TASK OBJECTIVE:
From the line containing "Ile32 and Asp52" to the last line of the data, both included, transcribe each line exactly, leaving out pictures and adding nothing.

DATA SHOWN:
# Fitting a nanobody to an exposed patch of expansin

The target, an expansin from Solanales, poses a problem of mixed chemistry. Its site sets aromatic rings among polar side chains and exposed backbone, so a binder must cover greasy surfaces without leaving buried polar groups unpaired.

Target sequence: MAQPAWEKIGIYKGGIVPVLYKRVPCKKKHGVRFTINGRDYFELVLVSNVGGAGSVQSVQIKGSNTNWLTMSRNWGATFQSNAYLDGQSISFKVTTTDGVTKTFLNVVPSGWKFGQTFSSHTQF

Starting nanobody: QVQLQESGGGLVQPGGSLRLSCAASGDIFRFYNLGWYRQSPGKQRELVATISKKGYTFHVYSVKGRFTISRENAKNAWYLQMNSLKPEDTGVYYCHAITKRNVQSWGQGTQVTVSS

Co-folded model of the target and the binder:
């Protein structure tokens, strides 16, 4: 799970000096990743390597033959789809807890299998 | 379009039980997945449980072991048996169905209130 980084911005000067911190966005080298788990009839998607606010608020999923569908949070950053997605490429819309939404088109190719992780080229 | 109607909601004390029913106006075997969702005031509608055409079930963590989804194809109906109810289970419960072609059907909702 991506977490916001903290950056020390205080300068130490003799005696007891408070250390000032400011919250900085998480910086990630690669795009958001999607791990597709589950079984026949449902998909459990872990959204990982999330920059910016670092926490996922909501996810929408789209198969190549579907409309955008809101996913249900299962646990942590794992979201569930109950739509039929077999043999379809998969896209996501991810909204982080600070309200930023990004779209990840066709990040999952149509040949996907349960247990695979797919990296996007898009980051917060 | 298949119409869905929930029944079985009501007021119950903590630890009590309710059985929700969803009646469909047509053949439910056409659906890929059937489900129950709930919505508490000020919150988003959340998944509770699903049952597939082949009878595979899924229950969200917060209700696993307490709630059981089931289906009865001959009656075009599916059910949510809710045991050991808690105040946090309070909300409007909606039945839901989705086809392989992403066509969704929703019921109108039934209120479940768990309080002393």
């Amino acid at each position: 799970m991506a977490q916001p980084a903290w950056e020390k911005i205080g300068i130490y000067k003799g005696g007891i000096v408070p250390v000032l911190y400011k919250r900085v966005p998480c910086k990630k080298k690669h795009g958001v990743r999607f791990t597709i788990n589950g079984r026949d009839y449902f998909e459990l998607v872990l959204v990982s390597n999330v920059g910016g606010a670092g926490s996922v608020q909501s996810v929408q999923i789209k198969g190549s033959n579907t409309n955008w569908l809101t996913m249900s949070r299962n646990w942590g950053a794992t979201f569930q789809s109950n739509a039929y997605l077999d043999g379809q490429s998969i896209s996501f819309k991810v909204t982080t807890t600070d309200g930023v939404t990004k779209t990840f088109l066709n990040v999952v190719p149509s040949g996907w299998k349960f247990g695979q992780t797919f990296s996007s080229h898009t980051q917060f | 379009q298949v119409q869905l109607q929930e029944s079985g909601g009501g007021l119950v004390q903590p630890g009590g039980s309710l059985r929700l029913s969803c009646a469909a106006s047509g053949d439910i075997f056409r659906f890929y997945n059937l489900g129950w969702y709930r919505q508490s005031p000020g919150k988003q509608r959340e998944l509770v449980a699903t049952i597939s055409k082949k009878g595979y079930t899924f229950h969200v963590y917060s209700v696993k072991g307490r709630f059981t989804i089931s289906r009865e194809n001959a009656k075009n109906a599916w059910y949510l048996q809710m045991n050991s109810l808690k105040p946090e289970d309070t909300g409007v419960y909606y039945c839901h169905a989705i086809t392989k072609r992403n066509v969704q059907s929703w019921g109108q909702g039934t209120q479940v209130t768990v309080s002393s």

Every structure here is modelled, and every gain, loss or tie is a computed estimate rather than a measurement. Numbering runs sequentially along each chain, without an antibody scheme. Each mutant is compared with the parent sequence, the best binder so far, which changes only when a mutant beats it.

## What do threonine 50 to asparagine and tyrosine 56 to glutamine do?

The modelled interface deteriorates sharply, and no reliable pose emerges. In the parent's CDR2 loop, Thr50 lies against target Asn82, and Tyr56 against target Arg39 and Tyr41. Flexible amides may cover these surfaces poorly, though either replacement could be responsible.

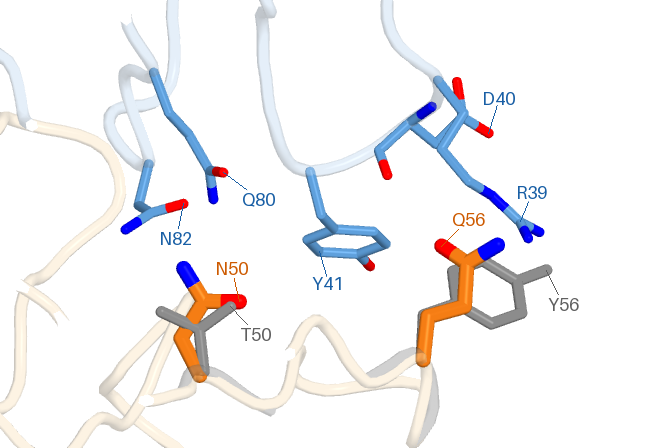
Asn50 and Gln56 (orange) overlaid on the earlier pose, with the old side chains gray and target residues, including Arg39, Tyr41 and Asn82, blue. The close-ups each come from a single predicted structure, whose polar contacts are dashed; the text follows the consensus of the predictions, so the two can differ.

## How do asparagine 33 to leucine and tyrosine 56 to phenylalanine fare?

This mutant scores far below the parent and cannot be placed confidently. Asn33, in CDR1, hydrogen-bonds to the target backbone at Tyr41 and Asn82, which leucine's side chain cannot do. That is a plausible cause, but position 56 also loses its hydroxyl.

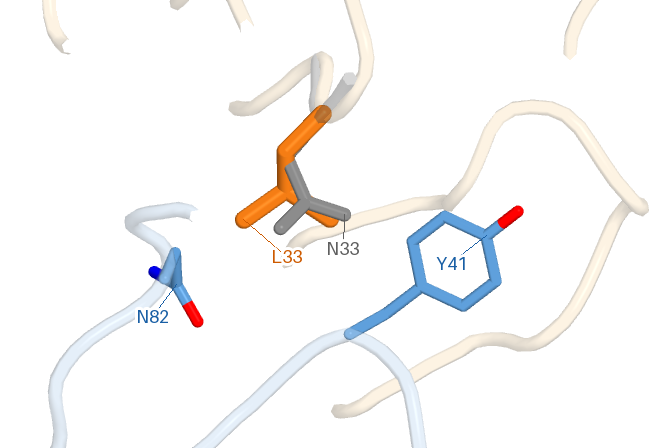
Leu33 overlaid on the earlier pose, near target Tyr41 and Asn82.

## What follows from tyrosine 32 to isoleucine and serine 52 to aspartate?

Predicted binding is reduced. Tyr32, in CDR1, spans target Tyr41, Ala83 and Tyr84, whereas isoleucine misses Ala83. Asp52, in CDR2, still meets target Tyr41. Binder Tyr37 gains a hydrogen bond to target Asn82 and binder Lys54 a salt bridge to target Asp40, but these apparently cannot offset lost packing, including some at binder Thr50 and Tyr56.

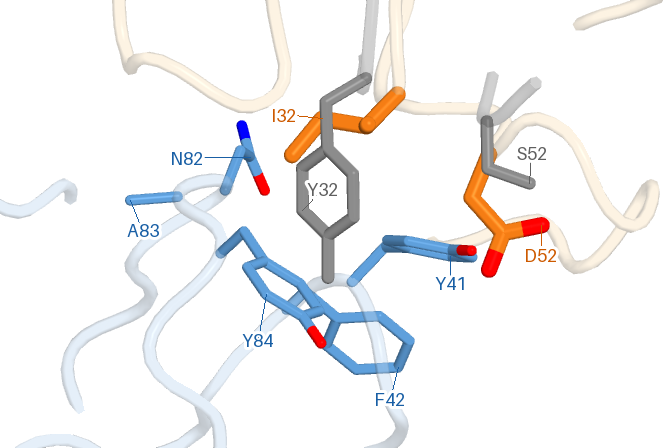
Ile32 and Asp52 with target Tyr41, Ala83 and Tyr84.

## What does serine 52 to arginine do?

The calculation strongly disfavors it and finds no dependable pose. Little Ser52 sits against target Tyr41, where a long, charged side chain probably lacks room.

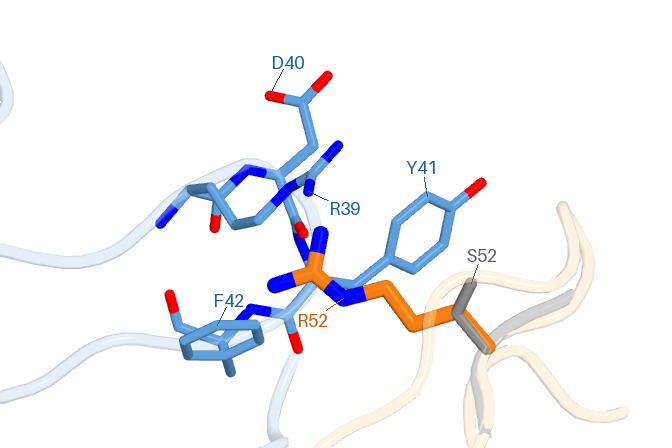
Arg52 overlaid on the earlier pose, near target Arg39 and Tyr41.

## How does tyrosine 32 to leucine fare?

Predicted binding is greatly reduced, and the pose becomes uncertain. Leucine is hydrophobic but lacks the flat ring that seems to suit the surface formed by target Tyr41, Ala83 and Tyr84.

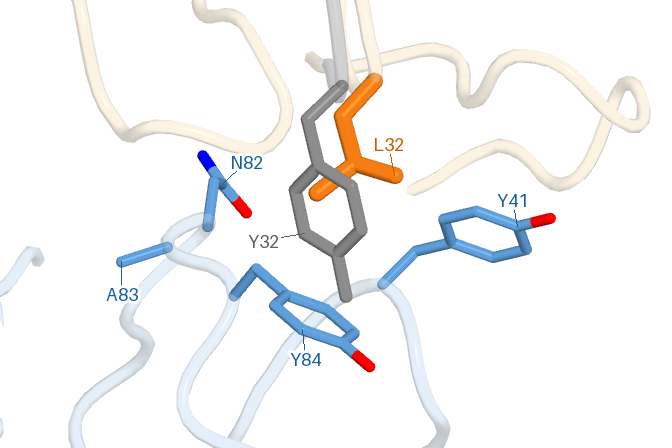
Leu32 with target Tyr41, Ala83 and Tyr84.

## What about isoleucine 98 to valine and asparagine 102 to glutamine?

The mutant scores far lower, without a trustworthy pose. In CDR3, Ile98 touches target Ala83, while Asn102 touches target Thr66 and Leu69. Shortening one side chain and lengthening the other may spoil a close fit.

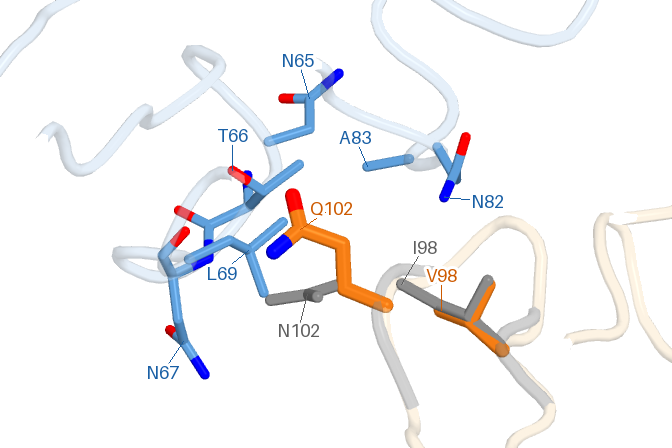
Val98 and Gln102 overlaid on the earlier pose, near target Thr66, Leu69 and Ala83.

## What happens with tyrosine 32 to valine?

ANSWER BOX:
Ile32 and Asp52 with target Tyr41, Ala83 and Tyr84.

## What does serine 52 to arginine do?

The calculation strongly disfavors it and finds no dependable pose. Little Ser52 sits against target Tyr41, where a long, charged side chain probably lacks room.

Arg52 overlaid on the earlier pose, near target Arg39 and Tyr41.

## How does tyrosine 32 to leucine fare?

Predicted binding is greatly reduced, and the pose becomes uncertain. Leucine is hydrophobic but lacks the flat ring that seems to suit the surface formed by target Tyr41, Ala83 and Tyr84.

Leu32 with target Tyr41, Ala83 and Tyr84.

## What about isoleucine 98 to valine and asparagine 102 to glutamine?

The mutant scores far lower, without a trustworthy pose. In CDR3, Ile98 touches target Ala83, while Asn102 touches target Thr66 and Leu69. Shortening one side chain and lengthening the other may spoil a close fit.

Val98 and Gln102 overlaid on the earlier pose, near target Thr66, Leu69 and Ala83.

## What happens with tyrosine 32 to valine?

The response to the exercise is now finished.